**EXERCISE DETAILS**
Produce a copy of every line in the records that holds the string "VDCGIPESIENGKVEDPESTLFGSVIRYTCEEPYYYMENGGGGEYHCAGNGSWVNEVLGPELPKCVP".

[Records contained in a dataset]
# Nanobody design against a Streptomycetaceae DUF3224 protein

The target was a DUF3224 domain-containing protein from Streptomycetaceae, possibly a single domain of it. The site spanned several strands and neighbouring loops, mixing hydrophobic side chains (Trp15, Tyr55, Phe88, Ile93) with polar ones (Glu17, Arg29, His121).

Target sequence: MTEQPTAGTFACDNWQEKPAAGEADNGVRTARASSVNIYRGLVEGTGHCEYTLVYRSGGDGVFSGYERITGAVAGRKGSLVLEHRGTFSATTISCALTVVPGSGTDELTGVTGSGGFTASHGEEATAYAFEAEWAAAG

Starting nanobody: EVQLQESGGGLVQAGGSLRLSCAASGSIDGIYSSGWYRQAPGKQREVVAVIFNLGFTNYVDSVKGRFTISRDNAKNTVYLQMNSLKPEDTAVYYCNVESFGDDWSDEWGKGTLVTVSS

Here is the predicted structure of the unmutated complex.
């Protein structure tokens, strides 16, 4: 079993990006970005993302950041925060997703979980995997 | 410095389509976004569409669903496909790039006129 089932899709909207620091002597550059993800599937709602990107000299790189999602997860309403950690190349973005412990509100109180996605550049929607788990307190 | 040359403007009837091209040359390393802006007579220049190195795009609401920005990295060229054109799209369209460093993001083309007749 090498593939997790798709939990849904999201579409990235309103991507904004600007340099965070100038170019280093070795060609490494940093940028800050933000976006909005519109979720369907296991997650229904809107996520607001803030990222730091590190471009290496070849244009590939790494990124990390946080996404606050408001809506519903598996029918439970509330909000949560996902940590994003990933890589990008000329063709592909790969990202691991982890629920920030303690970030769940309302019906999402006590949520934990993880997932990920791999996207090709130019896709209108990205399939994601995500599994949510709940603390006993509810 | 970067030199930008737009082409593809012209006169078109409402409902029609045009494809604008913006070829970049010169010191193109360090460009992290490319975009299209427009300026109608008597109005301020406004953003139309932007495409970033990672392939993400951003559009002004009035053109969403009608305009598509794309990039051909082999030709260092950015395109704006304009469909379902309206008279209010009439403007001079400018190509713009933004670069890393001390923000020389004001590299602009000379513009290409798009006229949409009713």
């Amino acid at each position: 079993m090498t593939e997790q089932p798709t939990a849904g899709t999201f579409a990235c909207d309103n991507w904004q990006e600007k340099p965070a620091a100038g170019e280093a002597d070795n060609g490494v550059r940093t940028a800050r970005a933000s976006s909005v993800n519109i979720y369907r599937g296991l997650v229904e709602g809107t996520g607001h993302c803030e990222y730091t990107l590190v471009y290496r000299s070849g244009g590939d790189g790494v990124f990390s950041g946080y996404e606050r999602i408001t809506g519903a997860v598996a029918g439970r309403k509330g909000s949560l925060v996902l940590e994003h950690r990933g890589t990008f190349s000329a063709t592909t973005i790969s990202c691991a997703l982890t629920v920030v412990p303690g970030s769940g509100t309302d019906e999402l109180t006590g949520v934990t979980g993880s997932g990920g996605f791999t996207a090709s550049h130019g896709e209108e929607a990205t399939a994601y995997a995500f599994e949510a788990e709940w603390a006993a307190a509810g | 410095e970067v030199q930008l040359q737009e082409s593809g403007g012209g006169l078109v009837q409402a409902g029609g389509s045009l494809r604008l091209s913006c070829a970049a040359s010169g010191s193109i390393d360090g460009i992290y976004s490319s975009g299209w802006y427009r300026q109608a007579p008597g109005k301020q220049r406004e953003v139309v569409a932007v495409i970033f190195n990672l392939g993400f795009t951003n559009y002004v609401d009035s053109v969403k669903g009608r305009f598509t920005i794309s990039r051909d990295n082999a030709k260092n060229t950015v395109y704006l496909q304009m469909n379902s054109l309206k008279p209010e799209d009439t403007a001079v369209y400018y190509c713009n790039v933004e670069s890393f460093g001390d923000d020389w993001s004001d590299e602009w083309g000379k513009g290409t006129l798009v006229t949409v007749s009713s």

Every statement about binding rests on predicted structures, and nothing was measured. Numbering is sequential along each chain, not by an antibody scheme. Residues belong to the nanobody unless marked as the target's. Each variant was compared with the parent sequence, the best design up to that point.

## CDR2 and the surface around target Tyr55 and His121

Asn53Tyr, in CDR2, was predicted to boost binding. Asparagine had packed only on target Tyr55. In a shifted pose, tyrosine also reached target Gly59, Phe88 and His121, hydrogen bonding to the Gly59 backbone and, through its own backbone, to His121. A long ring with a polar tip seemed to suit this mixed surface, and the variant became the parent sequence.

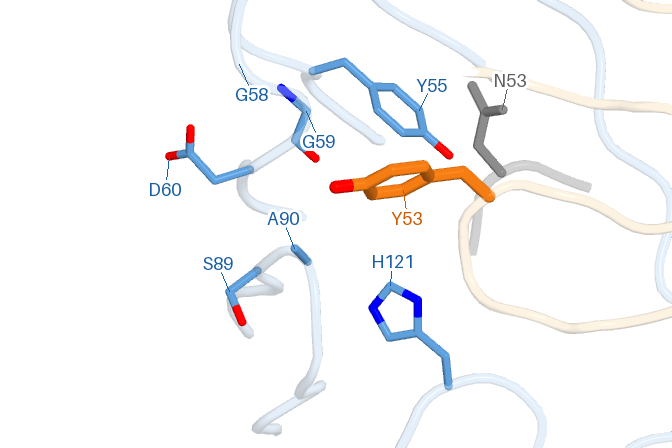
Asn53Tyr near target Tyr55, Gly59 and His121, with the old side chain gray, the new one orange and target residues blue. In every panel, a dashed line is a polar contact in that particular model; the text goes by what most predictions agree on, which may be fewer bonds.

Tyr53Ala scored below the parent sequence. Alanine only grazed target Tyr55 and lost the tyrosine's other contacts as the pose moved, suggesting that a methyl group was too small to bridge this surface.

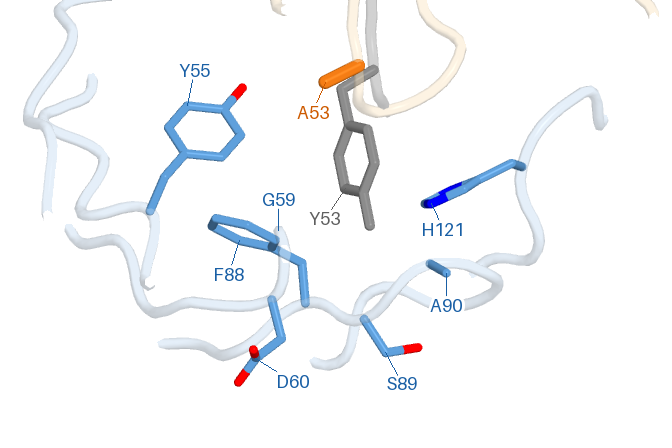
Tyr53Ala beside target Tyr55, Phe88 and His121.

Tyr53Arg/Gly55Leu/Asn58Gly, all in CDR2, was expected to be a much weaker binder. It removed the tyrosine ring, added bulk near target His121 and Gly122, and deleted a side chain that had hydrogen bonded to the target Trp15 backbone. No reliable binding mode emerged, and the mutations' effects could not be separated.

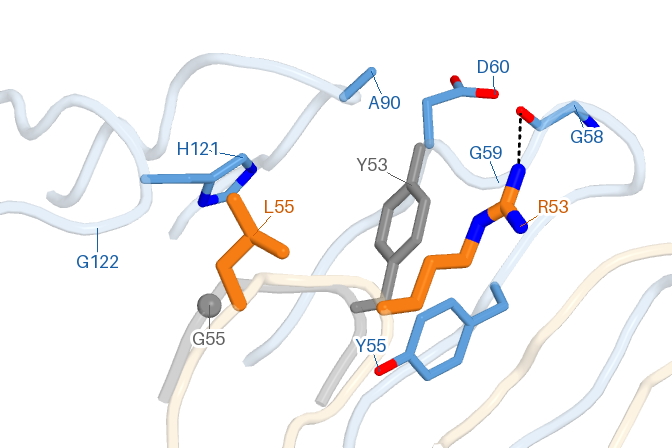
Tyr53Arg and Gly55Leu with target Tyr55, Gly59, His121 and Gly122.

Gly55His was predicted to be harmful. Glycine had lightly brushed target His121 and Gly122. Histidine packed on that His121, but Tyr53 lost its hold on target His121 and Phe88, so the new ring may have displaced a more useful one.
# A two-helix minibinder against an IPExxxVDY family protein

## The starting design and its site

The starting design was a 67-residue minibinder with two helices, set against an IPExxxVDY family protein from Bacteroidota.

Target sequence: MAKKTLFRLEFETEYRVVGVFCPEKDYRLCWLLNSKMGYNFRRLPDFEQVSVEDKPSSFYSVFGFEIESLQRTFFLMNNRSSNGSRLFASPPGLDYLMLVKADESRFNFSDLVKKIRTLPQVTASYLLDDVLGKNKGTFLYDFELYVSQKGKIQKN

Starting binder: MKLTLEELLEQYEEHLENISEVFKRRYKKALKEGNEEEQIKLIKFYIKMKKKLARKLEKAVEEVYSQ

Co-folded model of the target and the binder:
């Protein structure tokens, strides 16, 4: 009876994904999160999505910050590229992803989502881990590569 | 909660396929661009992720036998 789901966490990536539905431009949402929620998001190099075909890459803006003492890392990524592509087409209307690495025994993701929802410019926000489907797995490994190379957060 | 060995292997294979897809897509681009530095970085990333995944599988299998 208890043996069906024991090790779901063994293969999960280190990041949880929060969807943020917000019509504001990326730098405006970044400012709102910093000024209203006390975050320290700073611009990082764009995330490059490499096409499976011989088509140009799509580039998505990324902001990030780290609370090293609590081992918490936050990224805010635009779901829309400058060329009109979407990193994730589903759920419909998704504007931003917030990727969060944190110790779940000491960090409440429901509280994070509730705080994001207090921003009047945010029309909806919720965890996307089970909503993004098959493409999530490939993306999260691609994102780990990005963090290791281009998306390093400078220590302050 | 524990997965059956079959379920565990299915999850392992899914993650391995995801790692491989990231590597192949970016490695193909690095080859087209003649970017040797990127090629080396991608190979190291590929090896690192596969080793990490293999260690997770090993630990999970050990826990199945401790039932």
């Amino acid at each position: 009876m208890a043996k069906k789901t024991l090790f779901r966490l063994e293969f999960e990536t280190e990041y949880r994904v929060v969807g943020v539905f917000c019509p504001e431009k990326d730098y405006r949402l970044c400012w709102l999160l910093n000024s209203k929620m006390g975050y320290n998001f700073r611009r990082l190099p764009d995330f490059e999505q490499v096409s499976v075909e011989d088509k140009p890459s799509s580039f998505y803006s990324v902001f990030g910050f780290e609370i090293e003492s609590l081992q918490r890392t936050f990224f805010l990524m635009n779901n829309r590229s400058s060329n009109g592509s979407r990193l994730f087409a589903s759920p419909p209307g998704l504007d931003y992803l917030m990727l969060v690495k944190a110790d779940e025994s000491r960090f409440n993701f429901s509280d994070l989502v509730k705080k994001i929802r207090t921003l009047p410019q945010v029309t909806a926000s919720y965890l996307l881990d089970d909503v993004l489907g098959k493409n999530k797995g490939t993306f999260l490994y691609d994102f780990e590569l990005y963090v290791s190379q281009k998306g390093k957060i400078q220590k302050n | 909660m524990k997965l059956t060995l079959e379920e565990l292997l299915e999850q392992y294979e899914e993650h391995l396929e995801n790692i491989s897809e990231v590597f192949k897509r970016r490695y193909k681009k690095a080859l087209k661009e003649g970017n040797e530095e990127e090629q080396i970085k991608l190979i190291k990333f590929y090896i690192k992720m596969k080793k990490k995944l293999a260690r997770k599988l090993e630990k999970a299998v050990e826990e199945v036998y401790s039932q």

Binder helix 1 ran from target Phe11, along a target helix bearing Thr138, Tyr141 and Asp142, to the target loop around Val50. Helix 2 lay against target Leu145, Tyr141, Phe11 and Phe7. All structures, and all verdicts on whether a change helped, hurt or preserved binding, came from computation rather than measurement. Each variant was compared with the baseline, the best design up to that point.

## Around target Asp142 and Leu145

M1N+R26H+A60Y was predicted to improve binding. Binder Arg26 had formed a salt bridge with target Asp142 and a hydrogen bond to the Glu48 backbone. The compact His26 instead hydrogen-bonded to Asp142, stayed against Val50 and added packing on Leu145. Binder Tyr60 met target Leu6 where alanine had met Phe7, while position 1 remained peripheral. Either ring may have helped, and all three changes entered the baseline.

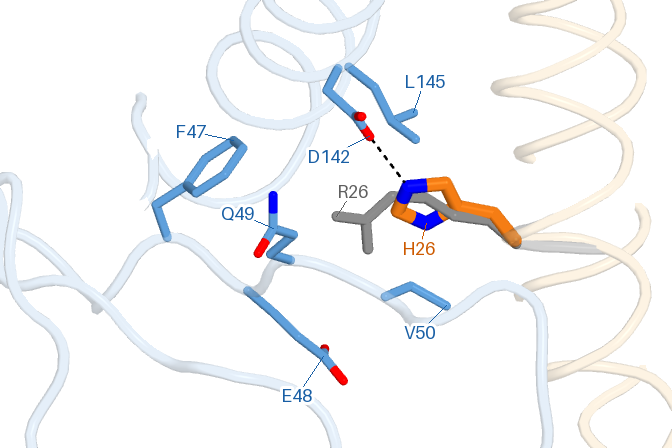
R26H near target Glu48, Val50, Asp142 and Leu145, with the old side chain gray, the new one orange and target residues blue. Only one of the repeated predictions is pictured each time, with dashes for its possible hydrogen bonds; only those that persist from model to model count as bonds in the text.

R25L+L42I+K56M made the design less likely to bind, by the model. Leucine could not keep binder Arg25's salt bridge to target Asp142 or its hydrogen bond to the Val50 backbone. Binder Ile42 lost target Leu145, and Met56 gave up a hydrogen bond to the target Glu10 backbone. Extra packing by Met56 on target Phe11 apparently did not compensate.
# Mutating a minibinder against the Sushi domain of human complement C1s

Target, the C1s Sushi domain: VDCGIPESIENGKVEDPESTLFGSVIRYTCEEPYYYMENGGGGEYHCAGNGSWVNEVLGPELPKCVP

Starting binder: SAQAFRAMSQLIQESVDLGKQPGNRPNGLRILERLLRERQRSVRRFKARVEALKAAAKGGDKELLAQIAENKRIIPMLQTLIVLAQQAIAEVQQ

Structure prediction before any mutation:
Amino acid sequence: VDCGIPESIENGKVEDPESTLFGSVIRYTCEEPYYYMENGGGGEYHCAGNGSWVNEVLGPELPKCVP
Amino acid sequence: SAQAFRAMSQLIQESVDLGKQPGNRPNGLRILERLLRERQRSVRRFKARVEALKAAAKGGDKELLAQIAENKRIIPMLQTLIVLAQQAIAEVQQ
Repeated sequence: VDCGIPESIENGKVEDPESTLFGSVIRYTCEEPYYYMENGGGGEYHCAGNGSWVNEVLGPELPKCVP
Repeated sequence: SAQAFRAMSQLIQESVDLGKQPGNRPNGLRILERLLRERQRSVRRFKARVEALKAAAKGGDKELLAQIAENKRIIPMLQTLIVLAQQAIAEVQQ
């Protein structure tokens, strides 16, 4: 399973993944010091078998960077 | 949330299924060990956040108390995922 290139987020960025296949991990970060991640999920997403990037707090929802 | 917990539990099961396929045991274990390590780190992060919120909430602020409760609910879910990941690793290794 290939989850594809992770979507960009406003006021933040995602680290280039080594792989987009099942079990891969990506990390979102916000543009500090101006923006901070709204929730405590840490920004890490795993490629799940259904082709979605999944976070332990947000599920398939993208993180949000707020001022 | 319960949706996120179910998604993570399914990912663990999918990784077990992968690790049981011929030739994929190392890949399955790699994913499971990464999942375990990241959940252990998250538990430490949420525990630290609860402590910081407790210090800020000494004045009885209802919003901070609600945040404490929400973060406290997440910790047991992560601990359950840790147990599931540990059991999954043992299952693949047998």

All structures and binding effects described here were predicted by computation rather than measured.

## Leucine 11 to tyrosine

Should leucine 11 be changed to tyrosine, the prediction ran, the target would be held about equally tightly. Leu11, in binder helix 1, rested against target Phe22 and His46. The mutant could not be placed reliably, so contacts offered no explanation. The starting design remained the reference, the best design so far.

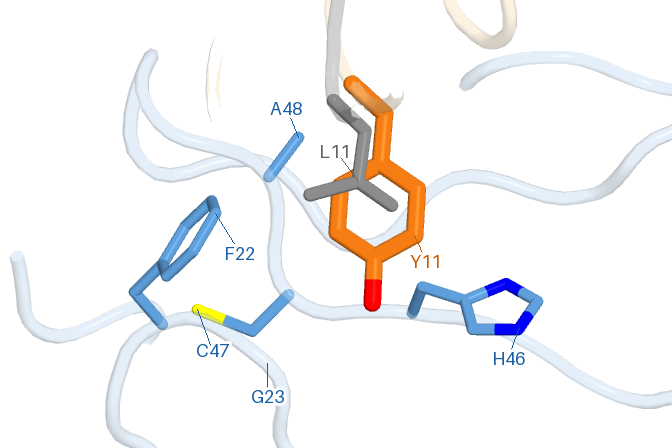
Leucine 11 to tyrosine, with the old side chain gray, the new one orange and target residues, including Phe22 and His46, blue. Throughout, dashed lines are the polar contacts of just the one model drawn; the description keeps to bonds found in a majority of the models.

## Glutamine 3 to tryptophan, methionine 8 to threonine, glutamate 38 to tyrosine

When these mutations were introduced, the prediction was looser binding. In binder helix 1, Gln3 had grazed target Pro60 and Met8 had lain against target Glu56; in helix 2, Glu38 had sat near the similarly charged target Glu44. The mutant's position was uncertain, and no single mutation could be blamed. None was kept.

**ANSWER FOR THIS EXERCISE**
Target, the C1s Sushi domain: VDCGIPESIENGKVEDPESTLFGSVIRYTCEEPYYYMENGGGGEYHCAGNGSWVNEVLGPELPKCVP
Amino acid sequence: VDCGIPESIENGKVEDPESTLFGSVIRYTCEEPYYYMENGGGGEYHCAGNGSWVNEVLGPELPKCVP
Repeated sequence: VDCGIPESIENGKVEDPESTLFGSVIRYTCEEPYYYMENGGGGEYHCAGNGSWVNEVLGPELPKCVP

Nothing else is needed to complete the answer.